Ma chère enfant, vous savez quelle est ma douleur d’être si cruellement séparée de vous et combien tout ce temps que j’endure me dure. J’ai cependant, dans ce malheur, la joie de régaler votre exil de quelques historiettes charmantes, de quelques anecdotes mémorables et de quelques actions éclatantes qui font, à la cour et à la ville, notre ordinaire entretien.
Ainsi, figurez-vous que notre grand Nicolas premier s’en fut, il y a peu de temps, visiter une lointaine ambassade des Indes occidentales. Il y fut reçu avec la pompe et les honneurs qui lui étaient dus. À vrai dire, il ne se rendit en ces terres lointaines que pour un plaisant babillage sur les affaires du monde dont on ignore presque tout dans ces contrées sauvages. Il y séjourne cependant quelques personnes de qualité, venus tenter le sort et chercher fortune en ces lieux inhospitaliers. Ils y fondèrent une honorable assemblée d’agents de change dans un comptoir qui jouit ici de quelque renommée. Songez,en effet, que l’on y produit des lettres de crédit qui remplacent avantageusement l’or qui mûrit à profusion dans les entrailles de cette moderne Cipango. Naturellement, Nicolas séduisit tous ces hardis financiers qui eurent l’heur de l’entendre, et sa faconde habituelle, cet agrément qu’il met, pour notre plus grande joie, dans le moindre de ses propos, encore une fois firent merveille.
Mais, voyez comme les choses sont surprenantes, il dut révéler à ses hôtes qu’il n’était plus le maître de notre Royaume, et qu’une ingrate populace lui avait préféré un Prince batave, venu de Corrézie. La nouvelle, comme vous pouvez le penser, saisit l’assemblée de stupeur. On remercia cependant l’orateur d’avoir si obligeamment payé de son temps pour narrer dans le détail ce funeste événement. Cependant, à cette occasion, Nicolas révéla à nouveau les admirables traits de son caractère, et l’on vit bien que son cœur n’avait conçu nulle rancœur contre les manants qui l’avaient ainsi trahi et qu’il avait supporté cette terrible péripétie avec un courage digne d’un Romain. Modestement, et pour ne pas vexer des personnes qui n’avaient osé espérer sa venue, il accepta, pour prix de son effort, une bourse honnêtement garnie.

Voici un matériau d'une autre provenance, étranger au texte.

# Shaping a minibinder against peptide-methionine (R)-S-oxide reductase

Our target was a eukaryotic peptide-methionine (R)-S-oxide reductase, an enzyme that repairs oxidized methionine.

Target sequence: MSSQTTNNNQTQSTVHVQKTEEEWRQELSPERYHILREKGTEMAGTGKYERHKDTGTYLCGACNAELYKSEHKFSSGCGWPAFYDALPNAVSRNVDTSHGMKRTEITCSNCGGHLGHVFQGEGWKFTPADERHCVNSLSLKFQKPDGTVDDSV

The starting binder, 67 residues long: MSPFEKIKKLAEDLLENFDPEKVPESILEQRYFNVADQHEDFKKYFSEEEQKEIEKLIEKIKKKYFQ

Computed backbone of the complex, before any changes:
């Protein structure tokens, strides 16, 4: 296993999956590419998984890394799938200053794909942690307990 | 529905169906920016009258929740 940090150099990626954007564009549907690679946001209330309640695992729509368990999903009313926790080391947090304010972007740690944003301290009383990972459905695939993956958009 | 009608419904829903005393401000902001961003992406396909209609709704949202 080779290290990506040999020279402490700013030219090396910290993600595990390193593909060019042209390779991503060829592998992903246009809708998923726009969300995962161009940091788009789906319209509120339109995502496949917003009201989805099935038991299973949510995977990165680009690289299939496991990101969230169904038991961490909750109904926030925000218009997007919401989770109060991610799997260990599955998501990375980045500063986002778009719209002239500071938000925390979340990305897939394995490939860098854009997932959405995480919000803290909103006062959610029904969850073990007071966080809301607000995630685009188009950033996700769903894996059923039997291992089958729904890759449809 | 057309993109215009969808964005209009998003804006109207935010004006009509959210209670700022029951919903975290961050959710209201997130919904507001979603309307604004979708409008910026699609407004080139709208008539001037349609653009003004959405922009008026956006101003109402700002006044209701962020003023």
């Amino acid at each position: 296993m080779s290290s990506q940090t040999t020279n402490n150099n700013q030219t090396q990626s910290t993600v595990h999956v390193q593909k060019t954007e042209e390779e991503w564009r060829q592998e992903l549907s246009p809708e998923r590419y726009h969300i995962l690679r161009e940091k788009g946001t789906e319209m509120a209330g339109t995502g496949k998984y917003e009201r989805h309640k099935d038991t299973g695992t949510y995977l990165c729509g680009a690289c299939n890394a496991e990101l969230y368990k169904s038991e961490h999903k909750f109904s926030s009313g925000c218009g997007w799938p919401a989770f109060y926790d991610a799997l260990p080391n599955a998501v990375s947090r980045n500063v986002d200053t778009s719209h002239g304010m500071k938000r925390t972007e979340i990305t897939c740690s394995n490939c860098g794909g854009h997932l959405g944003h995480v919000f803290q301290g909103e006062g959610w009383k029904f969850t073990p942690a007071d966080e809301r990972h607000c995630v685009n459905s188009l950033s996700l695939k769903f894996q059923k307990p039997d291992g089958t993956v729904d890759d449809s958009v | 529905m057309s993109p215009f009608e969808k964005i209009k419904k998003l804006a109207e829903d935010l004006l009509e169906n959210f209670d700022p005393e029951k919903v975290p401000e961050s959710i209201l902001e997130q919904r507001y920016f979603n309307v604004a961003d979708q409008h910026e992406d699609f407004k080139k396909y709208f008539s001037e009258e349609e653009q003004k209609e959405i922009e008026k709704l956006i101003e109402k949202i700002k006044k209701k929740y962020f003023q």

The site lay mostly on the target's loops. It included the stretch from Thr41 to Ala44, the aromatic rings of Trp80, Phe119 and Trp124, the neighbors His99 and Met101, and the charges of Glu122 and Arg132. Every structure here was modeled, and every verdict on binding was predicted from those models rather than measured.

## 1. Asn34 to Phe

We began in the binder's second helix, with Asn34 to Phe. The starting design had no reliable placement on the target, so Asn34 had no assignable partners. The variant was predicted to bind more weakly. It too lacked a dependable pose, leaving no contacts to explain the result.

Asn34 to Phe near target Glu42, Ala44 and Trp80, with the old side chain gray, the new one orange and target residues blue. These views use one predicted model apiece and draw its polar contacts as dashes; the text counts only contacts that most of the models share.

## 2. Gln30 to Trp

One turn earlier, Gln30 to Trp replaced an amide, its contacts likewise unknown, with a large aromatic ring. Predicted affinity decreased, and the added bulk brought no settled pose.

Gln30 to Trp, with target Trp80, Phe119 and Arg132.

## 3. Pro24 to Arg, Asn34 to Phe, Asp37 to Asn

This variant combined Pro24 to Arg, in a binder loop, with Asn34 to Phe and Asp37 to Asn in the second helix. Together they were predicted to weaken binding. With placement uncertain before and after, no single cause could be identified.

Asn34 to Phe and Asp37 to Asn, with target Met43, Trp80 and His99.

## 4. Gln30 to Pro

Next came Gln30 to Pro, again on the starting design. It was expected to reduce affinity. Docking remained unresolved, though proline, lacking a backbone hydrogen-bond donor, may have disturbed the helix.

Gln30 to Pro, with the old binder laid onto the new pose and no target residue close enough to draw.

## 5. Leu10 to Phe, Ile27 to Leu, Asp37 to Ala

Hé bien, ma chère enfant, je n’ose vous le rapporter tant la chose est honteuse, il se trouva quelques méchantes langues pour dénoncer cette si naturelle gracieuseté. Mais ces perfides discoureurs furent vite confondus. Car, dans son insigne générosité, notre bon Nicolas n’avait voulu rien conserver de ce bel argent. Hé oui, ma chère, il avait remis cette providentielle manne à l’œuvre « des petites brioches » à laquelle se consacre, avec une ardeur exemplaire, le Sieur de Copé, Vicomte de Meaux. Cet homme charitable s’emploie, vous le savez sans doute, à secourir certains jeunes chrétiens qui sont régulièrement dépouillés de leurs traditionnelles friandises parce qu’ils dérogeraient aux coutumes infâmes de cruels barbaresques. Oh quel illustre exemple ! Oh quelle grandeur d’âme comme jamais il ne s’en vît depuis Vincent de Paul et sa magnifique confrérie. Car que seraient devenus ces malheureux sans le secours de notre fringant Vicomte ? Et l’on se doute qu’un tel dévouement ne laissa pas d’être vivement apprécié par notre Nicolas. Il se murmure même qu’il se rendrait bientôt, aux côtés de Monsieur de Copé, dans les ilôts mauresques de Saint-Denis et d’Aubervilliers, muni de pleines charrettes de brioches et autres douceurs qui porteraient un peu de réconfort à ces martyrs de la chrétienté. Et, à chaque instant, nous prions pour que ces pauvres gens survivent jusqu’à ce qu’à ce jour béni où seront chassés d notre beau pays ce maudit Prince batave et le triste troupeau de ses courtisans.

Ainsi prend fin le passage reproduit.